Purpose
Development of (1T-type) ferroelectric random access memory (FeRAM) has most actively progressed since 1995 and motivated by the physical limits and technological drawbacks of the flash memory. 1T-type FeRAM implements ferroelectric layer at the field effect transistor (FET) gate. During the course of the investigation, it was very difficult to form a thermodynamically stable ferroelectric-semiconductor interface at the FET gate, leading to the introduction of one insulating buffer layer between the ferroelectric and the silicon substrate to overcome this problem. In this study, Al2O3 a high-k buffer layer deposited by plasma enhanced atomic layer deposition (PEALD) is sandwiched between the ferroelectric layer and silicon substrate.

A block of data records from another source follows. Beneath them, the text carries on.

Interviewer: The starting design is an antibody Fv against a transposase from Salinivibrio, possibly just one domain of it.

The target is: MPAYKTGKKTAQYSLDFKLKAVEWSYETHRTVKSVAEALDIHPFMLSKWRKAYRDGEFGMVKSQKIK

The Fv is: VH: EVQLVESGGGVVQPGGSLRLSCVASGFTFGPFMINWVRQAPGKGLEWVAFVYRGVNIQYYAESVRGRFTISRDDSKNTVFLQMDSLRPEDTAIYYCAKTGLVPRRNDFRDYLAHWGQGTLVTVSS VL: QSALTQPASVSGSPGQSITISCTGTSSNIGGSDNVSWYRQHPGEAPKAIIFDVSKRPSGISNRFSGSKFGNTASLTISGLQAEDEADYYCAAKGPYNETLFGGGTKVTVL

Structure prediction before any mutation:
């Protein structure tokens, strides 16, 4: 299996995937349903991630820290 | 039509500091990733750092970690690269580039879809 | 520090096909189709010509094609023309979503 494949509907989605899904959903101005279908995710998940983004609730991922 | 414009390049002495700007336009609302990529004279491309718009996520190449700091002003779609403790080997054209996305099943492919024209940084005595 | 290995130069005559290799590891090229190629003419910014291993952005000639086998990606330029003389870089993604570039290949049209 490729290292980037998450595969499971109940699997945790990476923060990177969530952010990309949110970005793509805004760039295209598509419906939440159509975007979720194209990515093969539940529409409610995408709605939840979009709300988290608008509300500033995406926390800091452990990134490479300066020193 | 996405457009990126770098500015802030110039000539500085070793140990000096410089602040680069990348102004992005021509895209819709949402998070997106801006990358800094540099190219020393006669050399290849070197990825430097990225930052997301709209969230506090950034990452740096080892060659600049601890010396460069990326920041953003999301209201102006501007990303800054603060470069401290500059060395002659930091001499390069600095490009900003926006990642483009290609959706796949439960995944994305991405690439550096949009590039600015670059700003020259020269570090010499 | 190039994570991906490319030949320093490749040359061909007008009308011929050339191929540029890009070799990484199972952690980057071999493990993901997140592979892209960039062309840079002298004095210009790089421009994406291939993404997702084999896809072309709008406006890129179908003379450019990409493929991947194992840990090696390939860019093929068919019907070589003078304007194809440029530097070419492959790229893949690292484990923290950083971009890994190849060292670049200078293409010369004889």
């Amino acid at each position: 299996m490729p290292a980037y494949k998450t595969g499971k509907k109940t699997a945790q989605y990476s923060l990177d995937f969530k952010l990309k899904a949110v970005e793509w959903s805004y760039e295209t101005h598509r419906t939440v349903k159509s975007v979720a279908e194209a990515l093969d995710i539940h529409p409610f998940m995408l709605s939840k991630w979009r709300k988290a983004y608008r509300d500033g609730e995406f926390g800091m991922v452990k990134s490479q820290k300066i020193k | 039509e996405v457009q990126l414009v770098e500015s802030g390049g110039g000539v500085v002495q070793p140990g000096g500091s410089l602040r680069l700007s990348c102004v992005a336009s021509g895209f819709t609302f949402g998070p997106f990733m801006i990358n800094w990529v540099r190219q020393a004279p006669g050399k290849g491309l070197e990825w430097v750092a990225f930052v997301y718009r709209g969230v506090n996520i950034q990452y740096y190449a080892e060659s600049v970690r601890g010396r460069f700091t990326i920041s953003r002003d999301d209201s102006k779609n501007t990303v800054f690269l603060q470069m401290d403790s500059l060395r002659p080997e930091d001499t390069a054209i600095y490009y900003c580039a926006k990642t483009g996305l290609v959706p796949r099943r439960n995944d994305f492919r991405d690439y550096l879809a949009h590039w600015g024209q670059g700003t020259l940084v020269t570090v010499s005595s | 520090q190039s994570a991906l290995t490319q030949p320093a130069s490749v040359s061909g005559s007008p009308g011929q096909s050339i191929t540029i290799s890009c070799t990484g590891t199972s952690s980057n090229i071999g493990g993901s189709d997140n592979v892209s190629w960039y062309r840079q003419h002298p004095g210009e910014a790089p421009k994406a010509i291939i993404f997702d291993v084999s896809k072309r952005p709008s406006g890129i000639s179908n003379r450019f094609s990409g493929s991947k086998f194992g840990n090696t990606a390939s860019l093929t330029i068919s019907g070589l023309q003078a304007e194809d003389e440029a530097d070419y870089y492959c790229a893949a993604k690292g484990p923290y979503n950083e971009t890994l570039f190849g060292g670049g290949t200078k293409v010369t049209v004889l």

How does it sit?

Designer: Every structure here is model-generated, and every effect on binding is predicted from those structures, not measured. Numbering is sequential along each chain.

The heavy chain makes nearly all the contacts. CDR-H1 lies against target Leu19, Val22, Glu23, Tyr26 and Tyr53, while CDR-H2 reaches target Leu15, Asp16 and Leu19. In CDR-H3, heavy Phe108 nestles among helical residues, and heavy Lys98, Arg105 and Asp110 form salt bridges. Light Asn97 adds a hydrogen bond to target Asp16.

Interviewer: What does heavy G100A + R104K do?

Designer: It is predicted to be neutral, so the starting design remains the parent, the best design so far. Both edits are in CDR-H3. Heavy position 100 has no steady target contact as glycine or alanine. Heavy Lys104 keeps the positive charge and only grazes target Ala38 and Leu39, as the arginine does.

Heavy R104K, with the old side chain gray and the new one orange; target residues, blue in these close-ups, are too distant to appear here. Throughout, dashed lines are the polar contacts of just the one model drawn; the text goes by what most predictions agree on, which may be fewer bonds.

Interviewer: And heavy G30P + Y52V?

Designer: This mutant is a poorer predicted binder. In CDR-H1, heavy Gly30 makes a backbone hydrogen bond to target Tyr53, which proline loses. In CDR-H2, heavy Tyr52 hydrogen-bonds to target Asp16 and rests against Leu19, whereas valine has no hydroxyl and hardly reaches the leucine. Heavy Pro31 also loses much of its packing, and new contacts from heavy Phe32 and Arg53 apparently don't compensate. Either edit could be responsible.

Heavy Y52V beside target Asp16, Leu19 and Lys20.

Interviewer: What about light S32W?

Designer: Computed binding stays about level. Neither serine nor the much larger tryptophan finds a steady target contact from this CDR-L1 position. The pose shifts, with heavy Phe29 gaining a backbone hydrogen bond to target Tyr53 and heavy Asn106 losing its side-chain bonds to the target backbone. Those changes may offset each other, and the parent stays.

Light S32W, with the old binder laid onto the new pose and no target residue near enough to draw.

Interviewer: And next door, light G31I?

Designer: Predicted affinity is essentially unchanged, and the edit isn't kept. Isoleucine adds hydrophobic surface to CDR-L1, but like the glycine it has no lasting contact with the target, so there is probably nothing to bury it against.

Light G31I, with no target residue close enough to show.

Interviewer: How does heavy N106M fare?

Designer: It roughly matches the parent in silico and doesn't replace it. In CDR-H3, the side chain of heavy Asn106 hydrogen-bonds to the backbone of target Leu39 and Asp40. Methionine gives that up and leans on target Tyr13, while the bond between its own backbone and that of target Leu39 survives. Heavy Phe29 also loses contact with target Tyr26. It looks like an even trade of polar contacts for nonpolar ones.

Design/methodology/approach
Ferroelectric/high-k gate stack were fabricated on the silicon substrate and pt electrode. Structural characteristics of the ferroelectric (PZT) and high-k (Al2O3) thin film deposited by RF sputtering and PEALD, respectively, were optimized and investigated for different process parameters. Metal/PZT/Metal, Metal/PZT/Silicon, Metal/PZT/Al2O3/Silicon structures were fabricated and electrically characterized to obtain the memory window, leakage current, hysteresis, PUND, endurance and breakdown characteristics.
Findings
XRD pattern shows the ferroelectric perovskite thin Pb[Zr0.35Ti0.65]O3 film with (101) tetragonal orientation deposited by sputtering and PEALD Al2O3 with (312) orientation showing amorphous nature. Multiple angle analysis shows that the refractive index of PZT varies from 2.248 to 2.569, and PEALD Al2O3 varies from 1.6560 to 1.6957 with post-deposition annealing temperature. Increase in memory window from 2.3 to 8.4 V for the Metal-Ferroelectric-Silicon (MFS) and Metal-Ferroelectric-Insulator-Semiconductor (MFIS) structure has been observed at the annealing temperature of 500°C. MFIS structure with 10 nm buffer layer shows excellent endurance of 3 × 109 read-write cycles and the breakdown voltage of 33 V.
Originality/value
This paper shows the feature, principle and improvement in the electrical properties of the fabricated gate stack for 1T-type nonvolatile FeFET. The insulating buffer layer sandwiched between ferroelectric and silicon substrate acts as a barrier to ferroelectric–silicon interdiffusion improves the leakage current, memory window, endurance and breakdown voltage. This is perhaps the first time that the combination of sputtered PZT on the PEALD Al2O3 layer is being reported.